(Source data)
=======
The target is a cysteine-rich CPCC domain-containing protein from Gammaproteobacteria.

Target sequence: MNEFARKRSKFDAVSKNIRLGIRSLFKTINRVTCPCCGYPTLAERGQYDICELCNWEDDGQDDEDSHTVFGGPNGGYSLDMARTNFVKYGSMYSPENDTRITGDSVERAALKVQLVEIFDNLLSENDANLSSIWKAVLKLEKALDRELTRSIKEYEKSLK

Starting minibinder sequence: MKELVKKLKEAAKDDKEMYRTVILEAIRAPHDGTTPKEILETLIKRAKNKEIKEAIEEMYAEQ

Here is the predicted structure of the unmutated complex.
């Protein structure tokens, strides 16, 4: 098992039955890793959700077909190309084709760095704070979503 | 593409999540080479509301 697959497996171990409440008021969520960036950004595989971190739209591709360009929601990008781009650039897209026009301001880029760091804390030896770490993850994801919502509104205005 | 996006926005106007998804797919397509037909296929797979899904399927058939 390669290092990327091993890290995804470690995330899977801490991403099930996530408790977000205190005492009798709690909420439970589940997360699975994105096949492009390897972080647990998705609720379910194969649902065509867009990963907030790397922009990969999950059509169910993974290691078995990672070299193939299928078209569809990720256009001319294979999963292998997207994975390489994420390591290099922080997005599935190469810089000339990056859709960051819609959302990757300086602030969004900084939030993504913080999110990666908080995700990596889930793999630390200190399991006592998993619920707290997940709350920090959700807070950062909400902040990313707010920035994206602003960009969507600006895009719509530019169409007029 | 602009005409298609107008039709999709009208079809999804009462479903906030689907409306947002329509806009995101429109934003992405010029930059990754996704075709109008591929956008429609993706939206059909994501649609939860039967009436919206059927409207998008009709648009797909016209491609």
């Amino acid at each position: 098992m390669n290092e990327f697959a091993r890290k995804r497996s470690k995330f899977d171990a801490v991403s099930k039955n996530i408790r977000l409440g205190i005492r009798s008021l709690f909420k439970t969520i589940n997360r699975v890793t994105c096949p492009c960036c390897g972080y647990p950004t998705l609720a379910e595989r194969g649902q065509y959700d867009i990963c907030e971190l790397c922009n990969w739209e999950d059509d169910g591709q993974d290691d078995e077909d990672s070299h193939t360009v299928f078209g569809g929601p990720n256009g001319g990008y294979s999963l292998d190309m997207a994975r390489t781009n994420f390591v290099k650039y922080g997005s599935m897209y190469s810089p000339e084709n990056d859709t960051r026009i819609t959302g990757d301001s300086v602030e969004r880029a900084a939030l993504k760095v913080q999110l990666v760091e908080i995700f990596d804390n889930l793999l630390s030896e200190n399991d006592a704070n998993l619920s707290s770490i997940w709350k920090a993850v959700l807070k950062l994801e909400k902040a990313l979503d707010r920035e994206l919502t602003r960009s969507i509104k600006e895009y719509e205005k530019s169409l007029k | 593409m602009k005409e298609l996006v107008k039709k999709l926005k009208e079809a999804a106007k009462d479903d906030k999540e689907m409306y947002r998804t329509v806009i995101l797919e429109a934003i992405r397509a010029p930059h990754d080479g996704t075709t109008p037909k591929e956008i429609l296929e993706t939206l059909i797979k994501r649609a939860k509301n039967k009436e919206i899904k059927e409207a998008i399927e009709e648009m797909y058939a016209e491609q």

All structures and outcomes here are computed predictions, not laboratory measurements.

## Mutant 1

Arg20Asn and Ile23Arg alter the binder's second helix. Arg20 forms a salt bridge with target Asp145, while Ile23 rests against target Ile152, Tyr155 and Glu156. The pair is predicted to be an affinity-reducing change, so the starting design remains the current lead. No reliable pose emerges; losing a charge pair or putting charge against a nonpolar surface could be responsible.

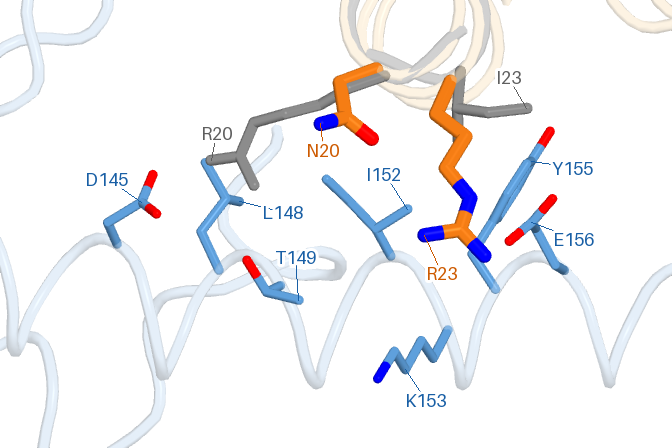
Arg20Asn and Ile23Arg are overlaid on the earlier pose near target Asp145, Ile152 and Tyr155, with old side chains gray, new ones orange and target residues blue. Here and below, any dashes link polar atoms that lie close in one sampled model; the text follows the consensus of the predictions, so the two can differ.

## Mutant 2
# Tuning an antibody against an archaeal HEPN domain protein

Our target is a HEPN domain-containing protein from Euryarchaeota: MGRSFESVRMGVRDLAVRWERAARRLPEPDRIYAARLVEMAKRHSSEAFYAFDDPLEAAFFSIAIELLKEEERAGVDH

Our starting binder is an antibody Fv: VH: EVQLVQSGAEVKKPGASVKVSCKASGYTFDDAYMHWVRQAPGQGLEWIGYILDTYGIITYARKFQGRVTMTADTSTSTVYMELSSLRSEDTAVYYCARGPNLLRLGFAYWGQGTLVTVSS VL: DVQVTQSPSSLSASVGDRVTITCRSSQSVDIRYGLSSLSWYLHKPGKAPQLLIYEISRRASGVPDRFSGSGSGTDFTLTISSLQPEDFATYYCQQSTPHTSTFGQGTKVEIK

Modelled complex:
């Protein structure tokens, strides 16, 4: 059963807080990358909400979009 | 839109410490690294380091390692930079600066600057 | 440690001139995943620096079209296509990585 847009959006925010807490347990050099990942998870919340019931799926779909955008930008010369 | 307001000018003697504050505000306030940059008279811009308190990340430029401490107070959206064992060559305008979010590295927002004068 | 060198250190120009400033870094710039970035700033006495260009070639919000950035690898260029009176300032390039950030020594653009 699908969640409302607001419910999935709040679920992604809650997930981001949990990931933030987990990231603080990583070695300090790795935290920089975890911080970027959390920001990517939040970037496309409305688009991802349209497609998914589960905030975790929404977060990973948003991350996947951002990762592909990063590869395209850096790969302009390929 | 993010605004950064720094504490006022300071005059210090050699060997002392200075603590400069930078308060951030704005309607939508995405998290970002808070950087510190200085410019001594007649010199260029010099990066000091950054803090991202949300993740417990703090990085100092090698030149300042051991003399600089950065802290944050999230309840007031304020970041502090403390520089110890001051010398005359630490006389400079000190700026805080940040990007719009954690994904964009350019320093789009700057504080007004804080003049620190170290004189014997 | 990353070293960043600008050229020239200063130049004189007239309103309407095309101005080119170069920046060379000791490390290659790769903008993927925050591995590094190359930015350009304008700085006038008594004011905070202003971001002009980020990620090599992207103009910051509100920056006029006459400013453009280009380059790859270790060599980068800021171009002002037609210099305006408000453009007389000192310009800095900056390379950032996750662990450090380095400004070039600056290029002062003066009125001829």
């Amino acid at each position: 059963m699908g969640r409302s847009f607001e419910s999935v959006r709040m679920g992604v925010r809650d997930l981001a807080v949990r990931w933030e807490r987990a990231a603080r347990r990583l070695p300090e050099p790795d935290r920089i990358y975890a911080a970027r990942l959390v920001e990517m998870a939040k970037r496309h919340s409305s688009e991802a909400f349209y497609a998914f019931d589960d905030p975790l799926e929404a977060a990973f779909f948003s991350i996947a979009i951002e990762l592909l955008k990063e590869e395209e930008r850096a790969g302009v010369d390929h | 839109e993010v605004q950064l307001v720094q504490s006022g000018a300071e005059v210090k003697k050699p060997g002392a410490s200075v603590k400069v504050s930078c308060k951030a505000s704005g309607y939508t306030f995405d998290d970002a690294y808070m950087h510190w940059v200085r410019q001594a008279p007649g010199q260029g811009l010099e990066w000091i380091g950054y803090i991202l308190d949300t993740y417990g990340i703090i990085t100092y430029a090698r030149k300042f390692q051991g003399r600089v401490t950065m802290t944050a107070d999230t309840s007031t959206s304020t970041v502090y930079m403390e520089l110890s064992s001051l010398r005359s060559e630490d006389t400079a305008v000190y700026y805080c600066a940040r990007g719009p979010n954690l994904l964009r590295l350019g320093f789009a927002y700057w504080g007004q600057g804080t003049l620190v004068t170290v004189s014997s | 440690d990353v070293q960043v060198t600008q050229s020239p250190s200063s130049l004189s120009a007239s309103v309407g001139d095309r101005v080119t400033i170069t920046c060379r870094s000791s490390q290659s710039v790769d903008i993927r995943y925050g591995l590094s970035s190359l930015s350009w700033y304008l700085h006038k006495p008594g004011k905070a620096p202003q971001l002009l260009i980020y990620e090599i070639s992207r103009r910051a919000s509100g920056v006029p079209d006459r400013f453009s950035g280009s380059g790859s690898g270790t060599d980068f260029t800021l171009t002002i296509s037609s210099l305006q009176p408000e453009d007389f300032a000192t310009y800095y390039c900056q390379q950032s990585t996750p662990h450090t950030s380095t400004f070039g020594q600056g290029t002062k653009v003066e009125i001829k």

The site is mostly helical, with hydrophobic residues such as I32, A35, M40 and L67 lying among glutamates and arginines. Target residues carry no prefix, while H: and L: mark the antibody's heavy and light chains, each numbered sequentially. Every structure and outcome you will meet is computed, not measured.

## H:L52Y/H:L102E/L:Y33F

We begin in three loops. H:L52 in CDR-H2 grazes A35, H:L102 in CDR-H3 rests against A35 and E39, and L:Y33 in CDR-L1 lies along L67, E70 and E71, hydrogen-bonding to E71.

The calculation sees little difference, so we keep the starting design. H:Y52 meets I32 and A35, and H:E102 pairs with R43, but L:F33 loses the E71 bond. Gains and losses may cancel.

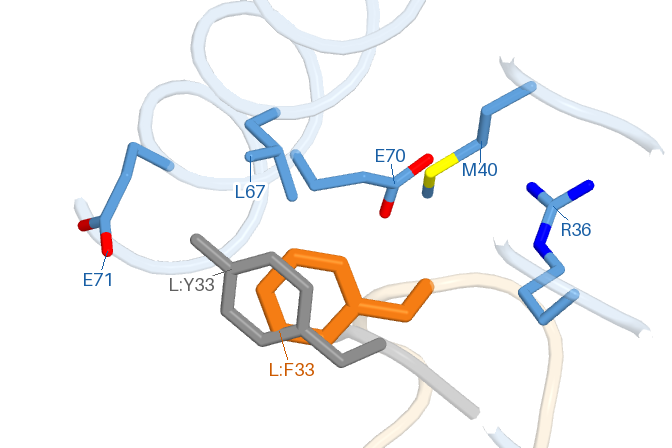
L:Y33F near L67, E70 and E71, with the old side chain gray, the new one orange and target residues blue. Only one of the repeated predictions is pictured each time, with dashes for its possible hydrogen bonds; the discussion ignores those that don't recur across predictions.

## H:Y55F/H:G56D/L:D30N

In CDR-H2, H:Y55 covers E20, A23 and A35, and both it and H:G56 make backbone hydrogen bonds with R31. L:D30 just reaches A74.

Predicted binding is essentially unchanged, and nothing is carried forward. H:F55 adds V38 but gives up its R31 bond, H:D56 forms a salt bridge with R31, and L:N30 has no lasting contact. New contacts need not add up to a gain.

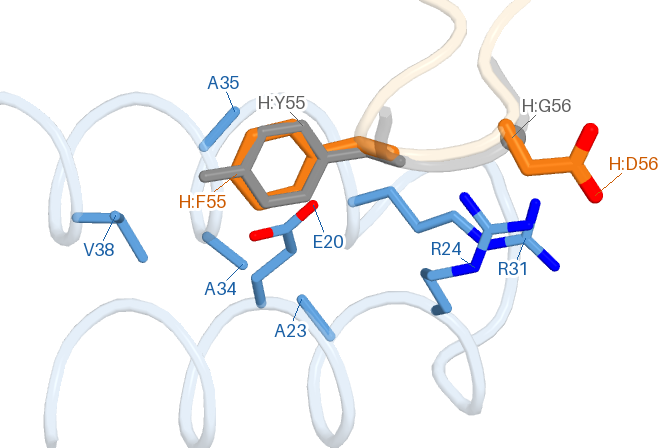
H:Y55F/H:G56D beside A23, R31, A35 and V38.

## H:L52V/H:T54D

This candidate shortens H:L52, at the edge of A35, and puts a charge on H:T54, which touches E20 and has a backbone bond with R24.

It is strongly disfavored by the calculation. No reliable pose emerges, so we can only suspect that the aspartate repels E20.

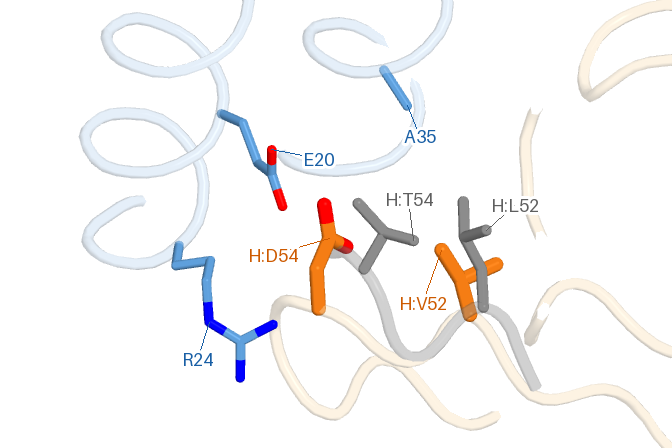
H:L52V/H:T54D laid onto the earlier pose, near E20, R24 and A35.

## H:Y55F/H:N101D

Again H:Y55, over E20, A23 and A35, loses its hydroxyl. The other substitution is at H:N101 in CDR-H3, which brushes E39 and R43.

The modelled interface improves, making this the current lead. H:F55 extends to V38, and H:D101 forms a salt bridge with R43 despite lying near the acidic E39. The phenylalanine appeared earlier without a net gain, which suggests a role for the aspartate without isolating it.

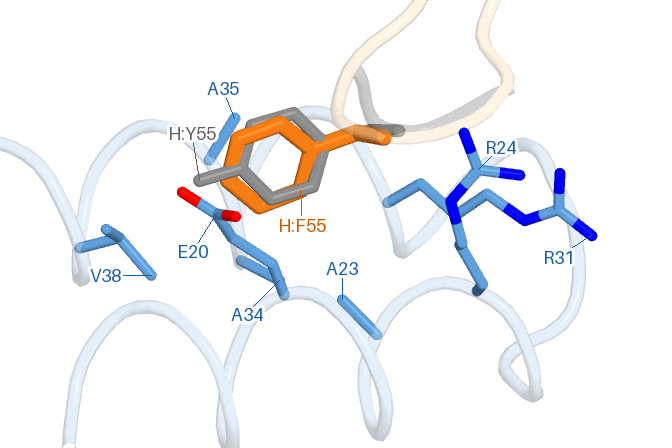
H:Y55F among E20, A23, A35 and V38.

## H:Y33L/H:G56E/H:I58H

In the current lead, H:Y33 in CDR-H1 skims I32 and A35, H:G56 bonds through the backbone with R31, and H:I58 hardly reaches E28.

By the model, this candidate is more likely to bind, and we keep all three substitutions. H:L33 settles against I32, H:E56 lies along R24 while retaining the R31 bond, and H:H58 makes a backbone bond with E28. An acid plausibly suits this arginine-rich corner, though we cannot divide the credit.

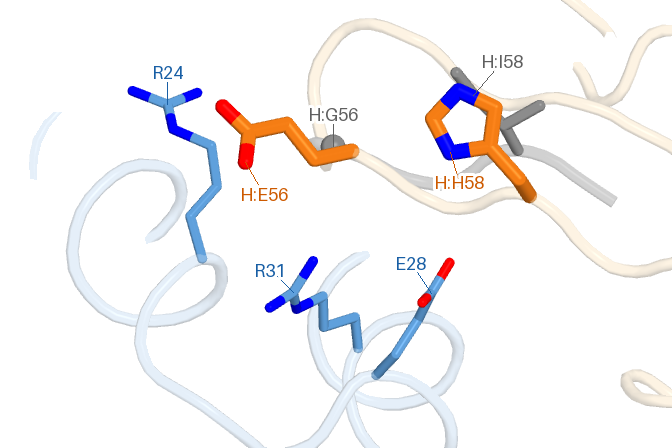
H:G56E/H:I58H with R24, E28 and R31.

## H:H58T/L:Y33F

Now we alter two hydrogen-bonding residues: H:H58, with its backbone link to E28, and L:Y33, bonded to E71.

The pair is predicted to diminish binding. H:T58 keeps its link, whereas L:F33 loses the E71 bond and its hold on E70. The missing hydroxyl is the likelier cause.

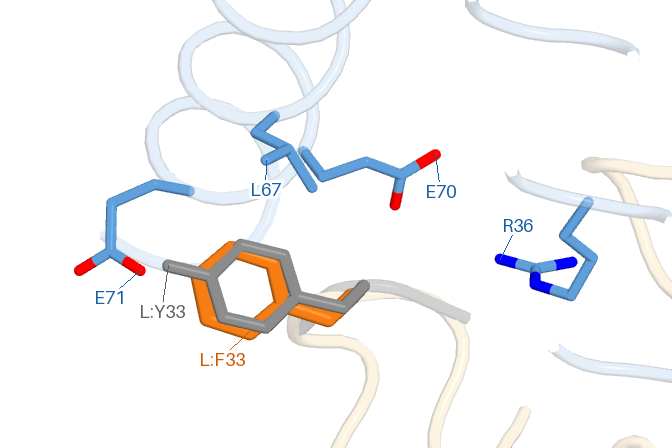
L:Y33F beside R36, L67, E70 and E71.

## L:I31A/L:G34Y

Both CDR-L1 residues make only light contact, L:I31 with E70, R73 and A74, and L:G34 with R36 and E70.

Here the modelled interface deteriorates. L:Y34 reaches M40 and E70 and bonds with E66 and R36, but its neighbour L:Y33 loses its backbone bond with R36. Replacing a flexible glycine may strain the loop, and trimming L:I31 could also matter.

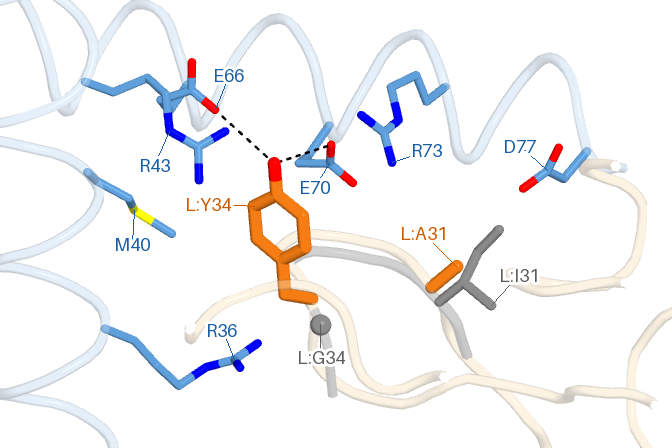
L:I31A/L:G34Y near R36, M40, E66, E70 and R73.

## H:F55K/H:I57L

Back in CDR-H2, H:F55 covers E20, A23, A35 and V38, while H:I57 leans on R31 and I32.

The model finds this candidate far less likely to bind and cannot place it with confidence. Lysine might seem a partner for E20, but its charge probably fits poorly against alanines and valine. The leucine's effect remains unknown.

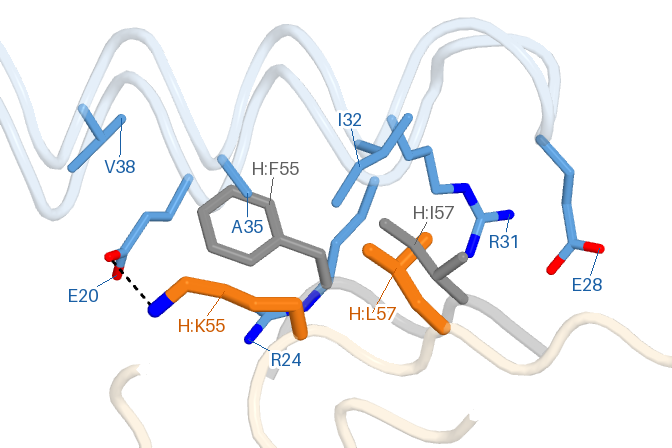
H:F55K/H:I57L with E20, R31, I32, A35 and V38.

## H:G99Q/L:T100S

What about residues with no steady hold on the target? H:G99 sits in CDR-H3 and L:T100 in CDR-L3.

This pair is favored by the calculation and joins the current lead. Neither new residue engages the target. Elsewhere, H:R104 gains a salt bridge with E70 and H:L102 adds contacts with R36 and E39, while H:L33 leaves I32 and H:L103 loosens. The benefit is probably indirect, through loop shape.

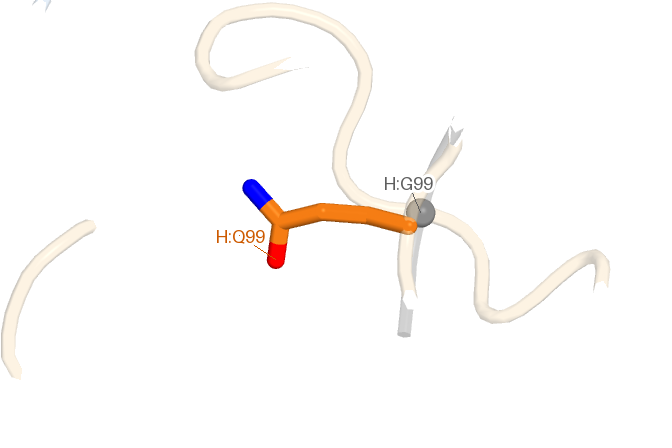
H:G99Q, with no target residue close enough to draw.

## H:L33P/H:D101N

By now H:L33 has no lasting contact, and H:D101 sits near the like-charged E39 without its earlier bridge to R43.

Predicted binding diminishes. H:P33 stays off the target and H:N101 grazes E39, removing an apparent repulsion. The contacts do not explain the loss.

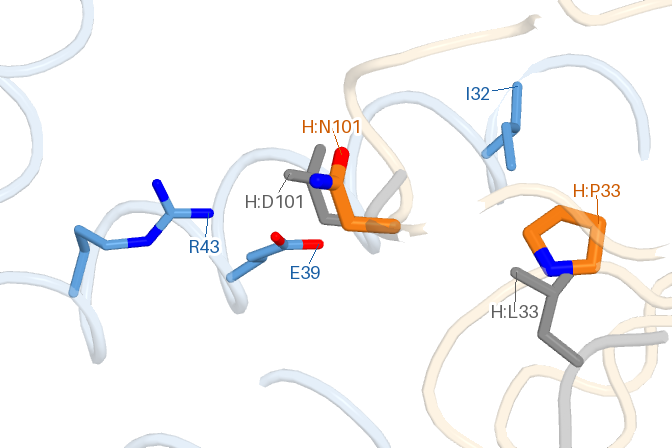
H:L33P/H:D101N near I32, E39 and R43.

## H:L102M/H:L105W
=======
Using the entries above, reproduce word for word only the lines from the one that contains "H:Y55F among E20, A23, A35 and V38." to the one that contains "## H:G99Q/L:T100S", both ends included, and drop every picture.

Expected answer:
H:Y55F among E20, A23, A35 and V38.

## H:Y33L/H:G56E/H:I58H

In the current lead, H:Y33 in CDR-H1 skims I32 and A35, H:G56 bonds through the backbone with R31, and H:I58 hardly reaches E28.

By the model, this candidate is more likely to bind, and we keep all three substitutions. H:L33 settles against I32, H:E56 lies along R24 while retaining the R31 bond, and H:H58 makes a backbone bond with E28. An acid plausibly suits this arginine-rich corner, though we cannot divide the credit.

H:G56E/H:I58H with R24, E28 and R31.

## H:H58T/L:Y33F

Now we alter two hydrogen-bonding residues: H:H58, with its backbone link to E28, and L:Y33, bonded to E71.

The pair is predicted to diminish binding. H:T58 keeps its link, whereas L:F33 loses the E71 bond and its hold on E70. The missing hydroxyl is the likelier cause.

L:Y33F beside R36, L67, E70 and E71.

## L:I31A/L:G34Y

Both CDR-L1 residues make only light contact, L:I31 with E70, R73 and A74, and L:G34 with R36 and E70.

Here the modelled interface deteriorates. L:Y34 reaches M40 and E70 and bonds with E66 and R36, but its neighbour L:Y33 loses its backbone bond with R36. Replacing a flexible glycine may strain the loop, and trimming L:I31 could also matter.

L:I31A/L:G34Y near R36, M40, E66, E70 and R73.

## H:F55K/H:I57L

Back in CDR-H2, H:F55 covers E20, A23, A35 and V38, while H:I57 leans on R31 and I32.

The model finds this candidate far less likely to bind and cannot place it with confidence. Lysine might seem a partner for E20, but its charge probably fits poorly against alanines and valine. The leucine's effect remains unknown.

H:F55K/H:I57L with E20, R31, I32, A35 and V38.

## H:G99Q/L:T100S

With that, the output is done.